Primitive Christianity Revived, Again
Quakers started 350 years ago as a loosely-form group. They studied the New Testament as a model for behavior and to understand how a Christian community might organize, but a lot of things they found out by trial and error. There were embarrassments, but over time, they started learning techniques.
Their goal was to live a life in holy obedience to divine will, to listen to that Inward Christ and to follow it as individuals and as communities. They found there are certain techniques that are helpful, but also certain practices that keep us from that goal. They started coming up with a "wiki" about them.
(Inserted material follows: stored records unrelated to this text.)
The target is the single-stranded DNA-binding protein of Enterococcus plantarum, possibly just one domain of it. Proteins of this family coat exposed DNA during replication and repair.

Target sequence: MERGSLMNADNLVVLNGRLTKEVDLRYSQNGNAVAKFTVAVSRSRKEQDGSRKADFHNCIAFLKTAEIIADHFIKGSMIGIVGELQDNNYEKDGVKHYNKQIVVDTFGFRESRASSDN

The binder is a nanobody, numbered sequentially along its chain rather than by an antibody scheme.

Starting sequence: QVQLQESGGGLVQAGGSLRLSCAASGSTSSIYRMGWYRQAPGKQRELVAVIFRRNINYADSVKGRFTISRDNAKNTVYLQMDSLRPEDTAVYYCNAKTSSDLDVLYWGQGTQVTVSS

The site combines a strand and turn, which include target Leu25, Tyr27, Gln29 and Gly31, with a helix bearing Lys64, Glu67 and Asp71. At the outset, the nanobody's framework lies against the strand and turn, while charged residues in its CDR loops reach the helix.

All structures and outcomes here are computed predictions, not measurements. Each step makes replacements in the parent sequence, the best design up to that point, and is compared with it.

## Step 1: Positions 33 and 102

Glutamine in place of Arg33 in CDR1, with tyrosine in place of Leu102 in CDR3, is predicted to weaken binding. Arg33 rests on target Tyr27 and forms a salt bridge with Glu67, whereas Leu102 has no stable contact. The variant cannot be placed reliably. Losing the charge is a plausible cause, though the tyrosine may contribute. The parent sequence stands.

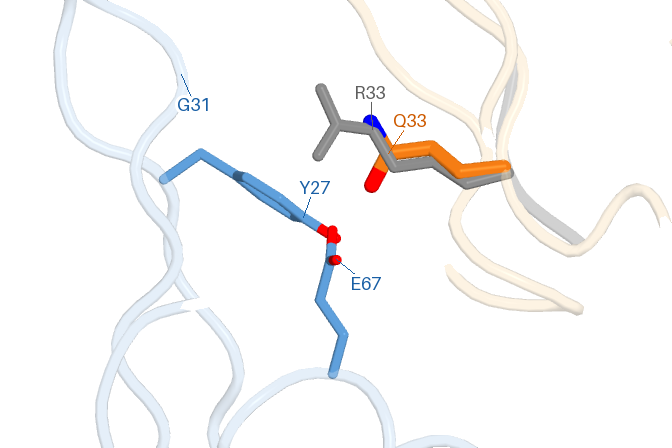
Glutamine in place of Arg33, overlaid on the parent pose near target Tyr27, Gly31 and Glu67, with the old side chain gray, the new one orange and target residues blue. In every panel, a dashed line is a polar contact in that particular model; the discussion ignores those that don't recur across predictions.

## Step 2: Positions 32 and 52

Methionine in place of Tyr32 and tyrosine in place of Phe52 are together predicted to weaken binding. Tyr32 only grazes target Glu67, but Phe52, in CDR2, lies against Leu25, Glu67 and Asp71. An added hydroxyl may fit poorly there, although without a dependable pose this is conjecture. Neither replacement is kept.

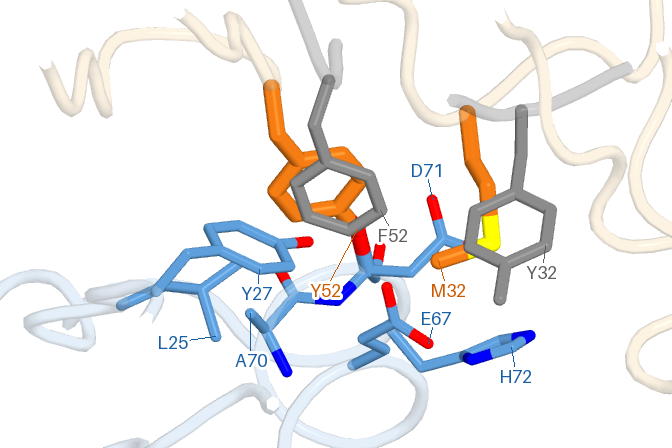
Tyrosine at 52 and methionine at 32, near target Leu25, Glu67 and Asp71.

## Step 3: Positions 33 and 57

Backtrack to 21st Century: Wikipedia is an online, collaboratively-edited encyclopedia. Someone comes along, decides they know something about a topic that no one's written about, and they write about. Someone comes along later and adds to it. People start getting into debates and edits are made. When the process works, the result is an article that's better than any one person could have created. Wikipedia entries are often better than single-edited pieces you'll find in traditional encyclopedias.
The Quaker testimonies are a type of wiki. As Friends discovered what worked and didn't work they started writing them down as minutes in yearly meeting sessions. Minute: Drinking makes it hard to discern God's will. Minute: Slavery erodes the soul of the slave owner committing horrible acts against fellow humans. You can almost see Quakers writing their wiki as they wrote, published and sent these minutes off to the different corners of the Quaker world (and later compiled them into books of "Discipline" or "Faith and Practice"). These testimonies tended to be very specific warnings about things that keep us from discerning the will of God.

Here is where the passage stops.